19. Antes da tortura, entretanto, ela é revistada para verificarem se não tem amuletos; todo o seu corpo é raspado, e mesmo as partes privadas que indicam o sexo femino são lascivamente examinadas.
20. O que há de tão chocante nisso? Os padres são tratados da mesma maneira.
21. Quando a mulher foi raspada e revistada, torturam-na para lhe fazer
confessar a verdade, quer dizer, para que declare o que eles querem, porque
naturalmente não há outra coisa que seja nem possa ser a verdade.
22. Começam com o primeiro grau, quer dizer, a tortura menos grave.
Embora excessivamente severa, é suave comparada com as que seguirão. Assim, se
confessar, dizem que a mulher confessou sem tortura!
23. Ora, que príncipe pode duvidar da culpa da mulher, quando lhe informam que ela confessou sem tortura?
24. Assim ela é condenada à morte sem escrúpulos. Mas a teriam executado
mesmo que não tivesse confessado; porque, assim que a tortura começou, os dados estão lançados; não pode escapar, tem que morrer à força.
25. O resultado é o mesmo tanto se confessar como se não. Se confessar,
sua culpa é clara: é executada. Qualquer retratação é em vão. Se não confessar,
a tortura se repete: dois, três, quatro vezes. Em delitos excepcionais, a tortura
não tem limite de duração, severidade ou freqüência.
26. Se, durante a tortura, a velha distorce as feições de dor, dizem
que ela está rindo; se desmaia, é que está dormindo ou enfeitiçou a si própria, tornando-se taciturna. E, se é taciturna, merece ser queimada viva, como ultimamente tem sido feito com algumas que, embora torturadas várias vezes, não se dispuseram a dizer o que os investigadores queriam ouvir.

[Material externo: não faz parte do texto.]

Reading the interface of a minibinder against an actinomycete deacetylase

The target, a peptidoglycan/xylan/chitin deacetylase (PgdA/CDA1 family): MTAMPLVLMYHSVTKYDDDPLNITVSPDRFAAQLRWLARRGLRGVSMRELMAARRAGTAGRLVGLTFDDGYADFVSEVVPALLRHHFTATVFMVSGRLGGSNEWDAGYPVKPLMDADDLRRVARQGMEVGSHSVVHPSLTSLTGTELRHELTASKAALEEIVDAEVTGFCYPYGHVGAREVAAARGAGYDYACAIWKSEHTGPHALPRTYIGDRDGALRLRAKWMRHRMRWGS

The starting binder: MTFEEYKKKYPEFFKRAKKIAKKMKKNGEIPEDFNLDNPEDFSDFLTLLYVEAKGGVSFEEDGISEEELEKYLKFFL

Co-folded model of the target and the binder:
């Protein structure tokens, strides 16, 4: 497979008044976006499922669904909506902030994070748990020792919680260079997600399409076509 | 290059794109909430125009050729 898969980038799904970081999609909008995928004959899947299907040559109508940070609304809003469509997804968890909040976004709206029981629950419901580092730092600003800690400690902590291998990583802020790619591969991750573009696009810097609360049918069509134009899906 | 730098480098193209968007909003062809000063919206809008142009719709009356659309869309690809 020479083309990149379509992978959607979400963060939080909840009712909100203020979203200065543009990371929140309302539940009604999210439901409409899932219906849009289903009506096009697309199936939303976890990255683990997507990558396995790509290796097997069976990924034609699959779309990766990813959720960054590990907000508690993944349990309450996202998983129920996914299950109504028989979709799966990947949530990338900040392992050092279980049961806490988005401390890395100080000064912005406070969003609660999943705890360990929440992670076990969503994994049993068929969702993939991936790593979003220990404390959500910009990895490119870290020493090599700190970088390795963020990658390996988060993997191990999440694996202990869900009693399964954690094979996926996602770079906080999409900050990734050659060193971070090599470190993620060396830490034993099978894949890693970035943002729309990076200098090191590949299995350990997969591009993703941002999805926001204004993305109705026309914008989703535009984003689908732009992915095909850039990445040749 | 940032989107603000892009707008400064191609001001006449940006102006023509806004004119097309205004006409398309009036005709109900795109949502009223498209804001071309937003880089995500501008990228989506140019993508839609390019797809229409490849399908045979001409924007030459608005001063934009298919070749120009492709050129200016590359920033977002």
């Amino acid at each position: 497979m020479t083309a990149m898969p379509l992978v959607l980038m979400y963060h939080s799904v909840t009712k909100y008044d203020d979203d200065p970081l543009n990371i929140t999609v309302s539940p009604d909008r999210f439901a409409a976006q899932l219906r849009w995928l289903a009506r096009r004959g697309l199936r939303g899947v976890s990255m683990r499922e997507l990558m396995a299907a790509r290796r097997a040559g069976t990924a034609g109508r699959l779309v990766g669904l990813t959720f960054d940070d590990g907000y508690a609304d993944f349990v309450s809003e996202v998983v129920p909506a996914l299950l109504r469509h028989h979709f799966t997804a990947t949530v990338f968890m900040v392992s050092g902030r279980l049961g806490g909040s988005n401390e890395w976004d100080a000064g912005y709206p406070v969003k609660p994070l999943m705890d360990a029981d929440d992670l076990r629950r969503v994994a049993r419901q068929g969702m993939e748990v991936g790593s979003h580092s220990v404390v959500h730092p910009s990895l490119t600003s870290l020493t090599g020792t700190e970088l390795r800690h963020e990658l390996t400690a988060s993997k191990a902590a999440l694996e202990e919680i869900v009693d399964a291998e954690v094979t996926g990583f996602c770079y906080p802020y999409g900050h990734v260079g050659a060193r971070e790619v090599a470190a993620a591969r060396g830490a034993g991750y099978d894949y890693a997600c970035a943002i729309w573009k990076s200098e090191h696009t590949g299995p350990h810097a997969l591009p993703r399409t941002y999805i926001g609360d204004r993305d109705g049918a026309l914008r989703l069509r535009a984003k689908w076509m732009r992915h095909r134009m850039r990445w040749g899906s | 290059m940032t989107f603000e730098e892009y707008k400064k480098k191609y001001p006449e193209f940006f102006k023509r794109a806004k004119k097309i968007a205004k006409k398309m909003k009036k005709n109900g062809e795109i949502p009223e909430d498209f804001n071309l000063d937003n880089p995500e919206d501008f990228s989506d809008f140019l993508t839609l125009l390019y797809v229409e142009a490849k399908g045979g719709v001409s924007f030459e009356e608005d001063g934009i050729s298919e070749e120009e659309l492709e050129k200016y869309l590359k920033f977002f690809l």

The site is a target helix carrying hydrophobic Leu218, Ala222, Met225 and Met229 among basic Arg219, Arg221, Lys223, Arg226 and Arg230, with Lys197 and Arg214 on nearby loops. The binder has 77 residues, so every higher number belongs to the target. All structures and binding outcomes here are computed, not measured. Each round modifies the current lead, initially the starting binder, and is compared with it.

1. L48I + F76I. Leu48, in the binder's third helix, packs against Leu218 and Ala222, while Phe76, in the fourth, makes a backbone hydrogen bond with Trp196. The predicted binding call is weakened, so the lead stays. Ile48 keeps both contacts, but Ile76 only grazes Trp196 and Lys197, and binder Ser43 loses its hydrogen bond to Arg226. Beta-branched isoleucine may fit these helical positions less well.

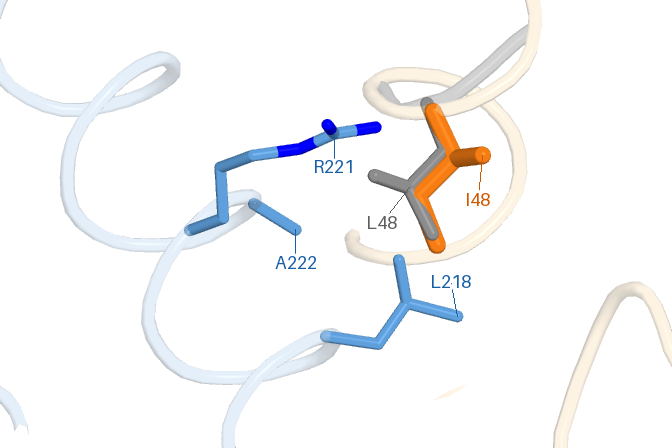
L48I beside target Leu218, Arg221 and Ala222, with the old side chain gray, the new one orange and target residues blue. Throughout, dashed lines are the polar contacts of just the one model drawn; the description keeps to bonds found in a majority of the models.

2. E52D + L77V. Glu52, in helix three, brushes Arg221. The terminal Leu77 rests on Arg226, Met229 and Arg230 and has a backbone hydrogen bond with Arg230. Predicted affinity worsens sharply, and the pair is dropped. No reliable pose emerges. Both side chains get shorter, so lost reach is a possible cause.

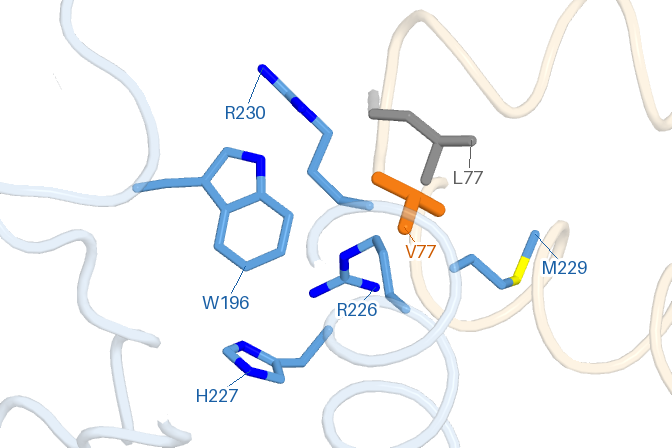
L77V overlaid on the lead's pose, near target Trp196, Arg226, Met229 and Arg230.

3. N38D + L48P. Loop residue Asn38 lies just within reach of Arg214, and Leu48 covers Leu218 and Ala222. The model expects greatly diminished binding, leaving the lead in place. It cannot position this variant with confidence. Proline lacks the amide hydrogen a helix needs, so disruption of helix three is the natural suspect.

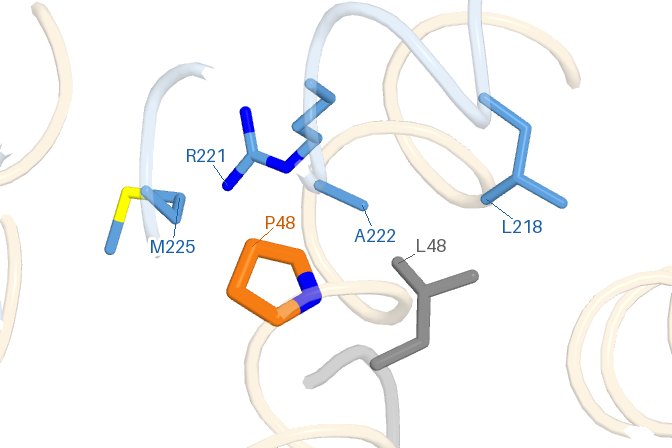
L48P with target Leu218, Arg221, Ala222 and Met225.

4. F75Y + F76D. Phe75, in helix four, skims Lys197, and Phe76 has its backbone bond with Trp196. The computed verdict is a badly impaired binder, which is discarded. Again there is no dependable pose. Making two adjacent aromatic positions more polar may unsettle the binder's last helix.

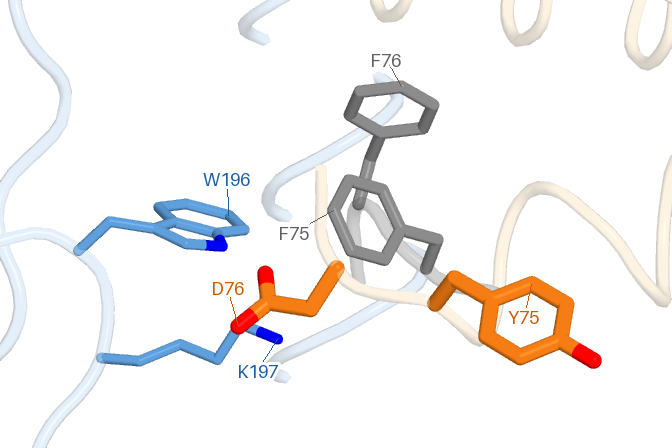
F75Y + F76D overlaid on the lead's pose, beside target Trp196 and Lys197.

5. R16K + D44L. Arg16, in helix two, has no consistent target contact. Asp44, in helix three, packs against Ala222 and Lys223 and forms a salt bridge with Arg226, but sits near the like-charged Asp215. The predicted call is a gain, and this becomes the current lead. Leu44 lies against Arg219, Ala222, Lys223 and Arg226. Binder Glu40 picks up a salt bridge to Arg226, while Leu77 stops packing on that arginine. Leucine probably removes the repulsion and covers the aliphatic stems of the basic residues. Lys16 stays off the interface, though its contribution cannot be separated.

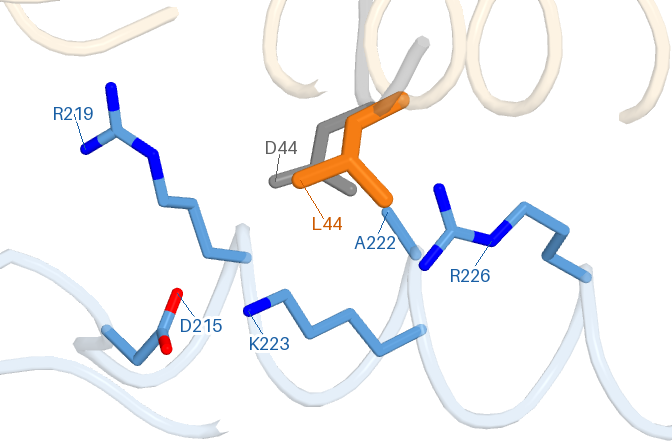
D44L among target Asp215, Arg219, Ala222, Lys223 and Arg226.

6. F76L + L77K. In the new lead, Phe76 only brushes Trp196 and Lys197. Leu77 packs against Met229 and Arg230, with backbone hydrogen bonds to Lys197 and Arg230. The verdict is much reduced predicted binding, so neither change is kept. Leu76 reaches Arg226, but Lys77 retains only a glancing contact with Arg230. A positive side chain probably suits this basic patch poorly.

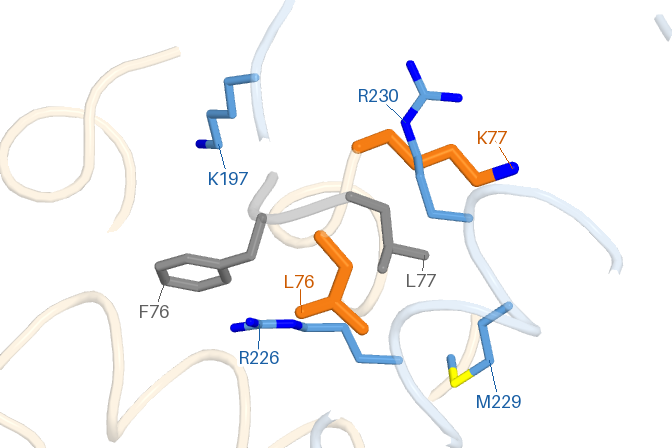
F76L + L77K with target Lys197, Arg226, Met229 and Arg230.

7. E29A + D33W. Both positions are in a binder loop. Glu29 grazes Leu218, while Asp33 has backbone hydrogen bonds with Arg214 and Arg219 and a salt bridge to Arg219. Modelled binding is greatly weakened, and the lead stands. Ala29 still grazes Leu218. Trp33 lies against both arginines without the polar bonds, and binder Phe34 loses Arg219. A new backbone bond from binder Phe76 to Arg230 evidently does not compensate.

27. E até os professores e os padres concordam que ela morreu obstinada e
impenitente; que não quis se converter,nem abandonar seu íncubo, mantendo-se fiel à ele.
28. Entretanto, se ela morre de tanta tortura, dizem que o diabo quebrou-lhe
o pescoço.
29. Por isso, o cadáver é enterrado debaixo da forca.
30. Por outro lado, se ela não morre sob tortura e se algum juiz
excepcionalmente escrupuloso hesita em torturá-la mais sem maiores provas ou
queimá-la sem confissão, mantêm-na na prisão e a encadeiam com a máxima
dureza para que apodreça até que ceda, embora possa passar um ano inteiro.
31. Ela nunca consegue se ver livre das acusações. O comitê investigador cairia em
desgraça se absolvesse uma mulher; uma vez presa e acorrentada, ela tem que ser
culpado, por meios justos ou infames.
32. Enquanto isso, sacerdotes ignorantes e teimosos atormentam a infeliz
criatura a fim de que, seja certo ou não, ela se confesse culpada; se não confessar, dizem eles, não poderá ser salva, nem receber os sacramentos.
33. Sacerdotes mais compreensivos ou cultos não podem visitá-la no
cárcere para evitar que lhe dêem conselho ou informem aos príncipes do que
ocorre. O mais temível é que apresentem algo que demonstre a inocência da
acusada. Quem tenta tal coisa é chamado de criador de encrenca.
34. Enquanto a mantêm na prisão e sob tortura, os juizes inventam
estratagemas inteligentes para reunir novas provas de culpa que a condenem sem sombra de dúvida de modo que, ao revisar o julgamento, um professor de
universidade possa confirmar que ela devia ser queimada viva.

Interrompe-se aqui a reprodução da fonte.